Y creo que aquí está la gran diferencia entre la pasta carbonara y la bomba atómica de la que hablaba al principio. Al sistema no le sirve que Paul Tibetts se sienta culpable por la destrucción nuclear porque sin eso no hubiera sido posible la expansión del capitalismo. En cambio, la culpa era esencial para mantener el cuerpo de María dominado, porque al patriarcado le sirve que hagamos por él el trabajo sucio: hacernos pequeñas. Le sirve que tengamos hambre, porque con hambre no se puede pensar.

 

Según el padre que entrevisté, el rito de la confesión ha sido instrumentalizado con fines políticos. Y así, la confesión resulta siendo el medio perfecto para que las instituciones impongan en nosotros una forma de actuar y pensar. De nuevo, esto sirve para asegurar -hasta cierto punto- lo básico: está mal matar, robar, golpear, etc. y darle un orden moral a la sociedad. Pero de la misma forma, ha sido utilizado para que las mujeres nos sintamos culpables por tirar, que los gays se confiesen por amar a quien “no deben” y que creamos que divorciarse es pecado.

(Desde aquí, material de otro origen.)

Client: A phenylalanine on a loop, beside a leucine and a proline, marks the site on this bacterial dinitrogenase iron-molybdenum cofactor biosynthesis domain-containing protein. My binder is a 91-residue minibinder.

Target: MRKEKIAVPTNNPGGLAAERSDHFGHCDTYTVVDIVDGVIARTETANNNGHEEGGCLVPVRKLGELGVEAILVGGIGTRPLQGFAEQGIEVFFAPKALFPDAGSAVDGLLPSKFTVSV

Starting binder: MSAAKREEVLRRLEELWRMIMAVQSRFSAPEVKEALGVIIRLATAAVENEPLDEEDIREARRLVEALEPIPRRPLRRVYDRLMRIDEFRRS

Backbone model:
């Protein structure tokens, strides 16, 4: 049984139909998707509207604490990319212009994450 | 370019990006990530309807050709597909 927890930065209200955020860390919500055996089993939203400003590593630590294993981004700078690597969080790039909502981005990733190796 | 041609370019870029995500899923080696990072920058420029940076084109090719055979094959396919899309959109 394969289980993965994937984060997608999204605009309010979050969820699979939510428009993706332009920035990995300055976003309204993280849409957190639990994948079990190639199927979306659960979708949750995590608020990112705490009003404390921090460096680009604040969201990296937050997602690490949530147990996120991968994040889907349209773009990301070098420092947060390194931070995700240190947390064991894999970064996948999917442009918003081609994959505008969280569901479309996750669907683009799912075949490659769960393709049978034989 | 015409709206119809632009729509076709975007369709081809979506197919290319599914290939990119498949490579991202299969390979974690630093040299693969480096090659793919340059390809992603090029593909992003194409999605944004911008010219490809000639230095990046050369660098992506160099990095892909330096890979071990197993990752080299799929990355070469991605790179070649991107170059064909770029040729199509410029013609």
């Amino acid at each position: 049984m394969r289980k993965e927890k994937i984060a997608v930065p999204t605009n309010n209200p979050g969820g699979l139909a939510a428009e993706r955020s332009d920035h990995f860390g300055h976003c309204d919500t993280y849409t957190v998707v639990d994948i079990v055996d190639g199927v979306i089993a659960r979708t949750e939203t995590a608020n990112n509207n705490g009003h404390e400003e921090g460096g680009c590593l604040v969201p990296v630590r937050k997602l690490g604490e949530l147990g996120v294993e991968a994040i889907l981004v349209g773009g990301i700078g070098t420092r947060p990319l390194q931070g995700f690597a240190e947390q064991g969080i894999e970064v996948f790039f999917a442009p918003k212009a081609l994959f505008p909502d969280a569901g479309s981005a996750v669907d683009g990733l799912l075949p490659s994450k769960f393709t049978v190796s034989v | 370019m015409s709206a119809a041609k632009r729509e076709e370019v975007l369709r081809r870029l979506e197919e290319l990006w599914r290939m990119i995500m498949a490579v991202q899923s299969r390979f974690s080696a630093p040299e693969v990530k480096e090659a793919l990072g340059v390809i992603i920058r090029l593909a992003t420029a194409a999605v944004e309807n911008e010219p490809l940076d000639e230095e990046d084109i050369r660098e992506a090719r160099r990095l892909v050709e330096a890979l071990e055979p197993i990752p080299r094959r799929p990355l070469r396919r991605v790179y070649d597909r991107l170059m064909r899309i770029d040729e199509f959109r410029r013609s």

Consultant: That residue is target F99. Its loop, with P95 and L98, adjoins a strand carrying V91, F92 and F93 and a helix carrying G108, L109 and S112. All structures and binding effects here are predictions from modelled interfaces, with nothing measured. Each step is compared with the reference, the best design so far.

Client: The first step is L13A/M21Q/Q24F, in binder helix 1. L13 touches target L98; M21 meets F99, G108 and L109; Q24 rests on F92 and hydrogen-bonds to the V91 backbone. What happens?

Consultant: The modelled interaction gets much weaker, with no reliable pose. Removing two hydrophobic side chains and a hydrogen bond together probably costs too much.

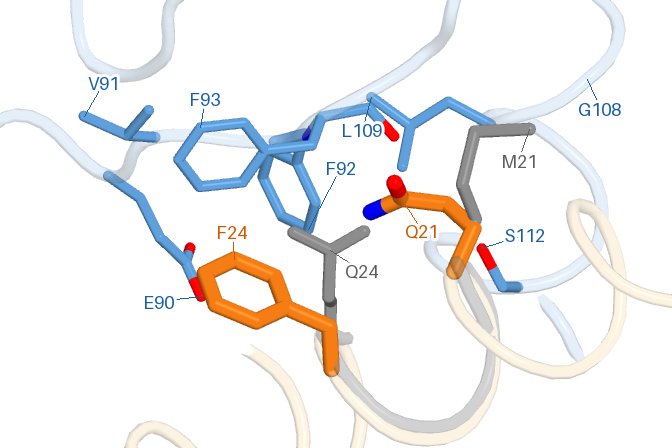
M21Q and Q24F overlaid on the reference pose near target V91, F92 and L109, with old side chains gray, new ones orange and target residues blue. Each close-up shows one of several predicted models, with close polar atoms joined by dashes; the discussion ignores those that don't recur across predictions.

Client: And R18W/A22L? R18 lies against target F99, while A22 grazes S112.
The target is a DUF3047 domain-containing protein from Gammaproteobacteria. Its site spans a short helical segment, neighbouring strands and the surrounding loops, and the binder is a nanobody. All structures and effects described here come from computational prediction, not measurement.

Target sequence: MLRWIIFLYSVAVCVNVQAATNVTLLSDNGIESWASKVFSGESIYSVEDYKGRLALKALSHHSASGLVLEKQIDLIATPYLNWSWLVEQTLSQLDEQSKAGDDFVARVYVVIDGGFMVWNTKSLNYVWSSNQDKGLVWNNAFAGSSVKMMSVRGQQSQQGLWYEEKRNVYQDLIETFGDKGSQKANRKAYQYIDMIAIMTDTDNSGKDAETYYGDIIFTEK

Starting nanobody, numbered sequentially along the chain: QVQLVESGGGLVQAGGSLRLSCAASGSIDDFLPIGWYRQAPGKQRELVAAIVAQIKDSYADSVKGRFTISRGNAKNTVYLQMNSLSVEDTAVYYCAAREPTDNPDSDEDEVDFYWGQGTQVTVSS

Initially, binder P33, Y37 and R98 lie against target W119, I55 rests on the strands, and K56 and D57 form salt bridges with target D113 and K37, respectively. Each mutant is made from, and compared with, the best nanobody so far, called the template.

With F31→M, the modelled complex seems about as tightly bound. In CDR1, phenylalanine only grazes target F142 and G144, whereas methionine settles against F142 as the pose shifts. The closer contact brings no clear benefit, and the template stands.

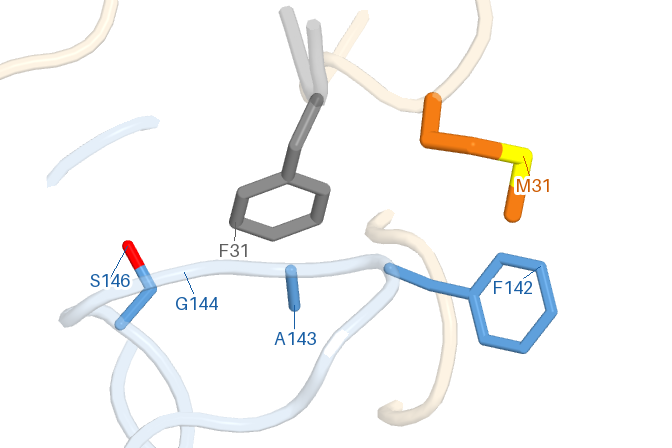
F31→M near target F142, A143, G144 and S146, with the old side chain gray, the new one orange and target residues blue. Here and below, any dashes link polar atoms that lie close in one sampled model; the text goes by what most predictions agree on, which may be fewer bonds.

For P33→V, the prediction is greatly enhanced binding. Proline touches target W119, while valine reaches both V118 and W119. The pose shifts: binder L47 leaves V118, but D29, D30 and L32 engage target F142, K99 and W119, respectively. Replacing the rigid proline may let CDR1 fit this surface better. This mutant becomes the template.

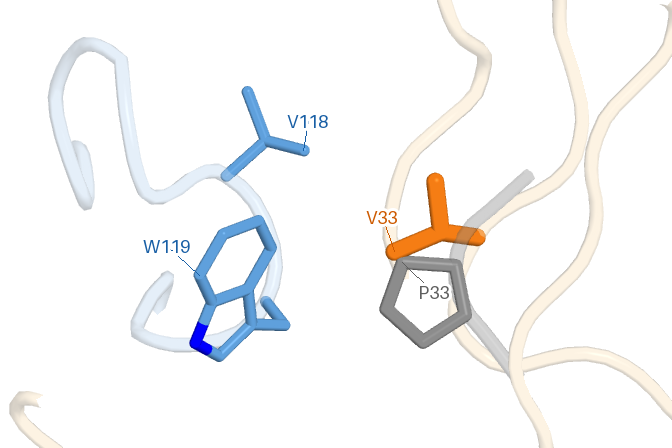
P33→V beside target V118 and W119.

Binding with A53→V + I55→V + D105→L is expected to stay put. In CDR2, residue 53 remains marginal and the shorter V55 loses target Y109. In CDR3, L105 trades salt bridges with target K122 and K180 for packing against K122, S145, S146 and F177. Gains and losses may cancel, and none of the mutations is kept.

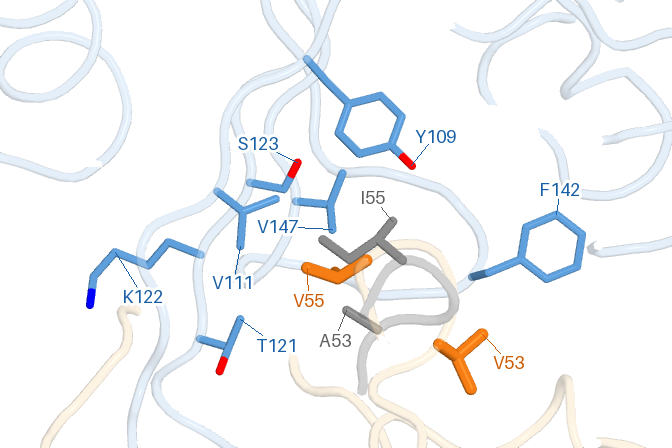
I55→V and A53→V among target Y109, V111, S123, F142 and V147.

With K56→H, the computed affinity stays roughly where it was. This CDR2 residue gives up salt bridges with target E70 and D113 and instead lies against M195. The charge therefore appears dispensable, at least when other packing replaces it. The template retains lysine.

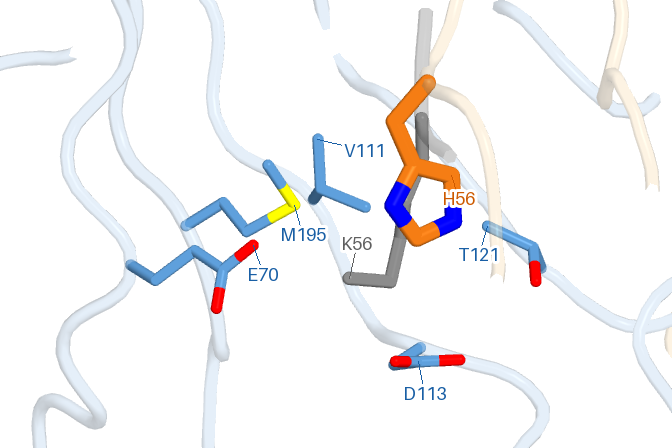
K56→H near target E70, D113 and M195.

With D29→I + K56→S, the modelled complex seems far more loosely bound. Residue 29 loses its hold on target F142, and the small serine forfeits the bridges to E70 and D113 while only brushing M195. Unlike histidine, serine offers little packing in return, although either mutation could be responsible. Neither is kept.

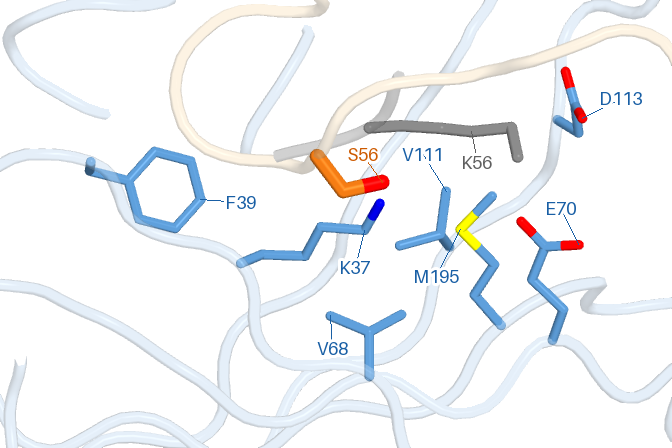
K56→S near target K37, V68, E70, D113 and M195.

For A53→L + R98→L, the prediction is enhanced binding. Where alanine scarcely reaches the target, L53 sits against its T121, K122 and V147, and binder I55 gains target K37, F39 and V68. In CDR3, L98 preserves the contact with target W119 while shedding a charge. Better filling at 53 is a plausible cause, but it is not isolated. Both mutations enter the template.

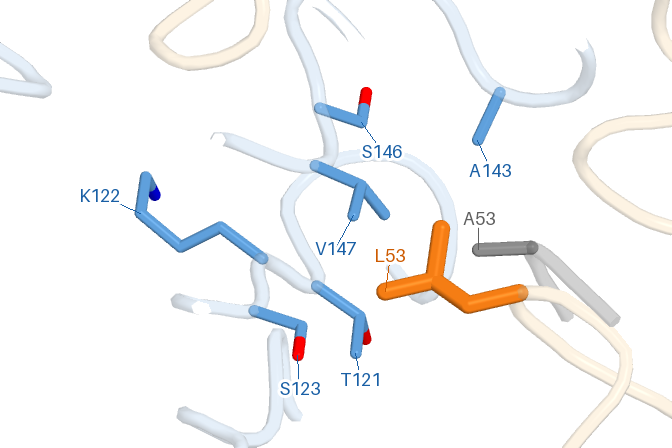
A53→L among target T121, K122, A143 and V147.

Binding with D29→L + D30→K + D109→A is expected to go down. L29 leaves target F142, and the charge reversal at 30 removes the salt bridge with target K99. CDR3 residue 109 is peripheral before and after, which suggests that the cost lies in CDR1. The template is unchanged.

Así lo explica él:

— Ciertamente en los estratos más populares hay una conciencia de errores, no por una decisión libre, sino porque me enseñaron que esta es la lista, sin mayor conciencia.(…) Y en los estratos sociales altos, sobre todo en las mujeres, está esta conciencia de “tengo que ser pura, tengo que ser así, este es el estereotipo de la mujer. Como te debes comportar”. Entonces a veces la confesión son unas cosas tan ingenuas que uno dice: marica, ¿A lo bien? Por ejemplo, un día un señor llegó en semana santa a confesarse porque se había comido una tajada de jamón y que no se podía porque tocaba ese día no comer carne.

¿Cuál será, entonces, la diferencia entre la bomba de Hiroshima, la pasta carbonara y el jamón que se comió aquel pecador en Semana Santa?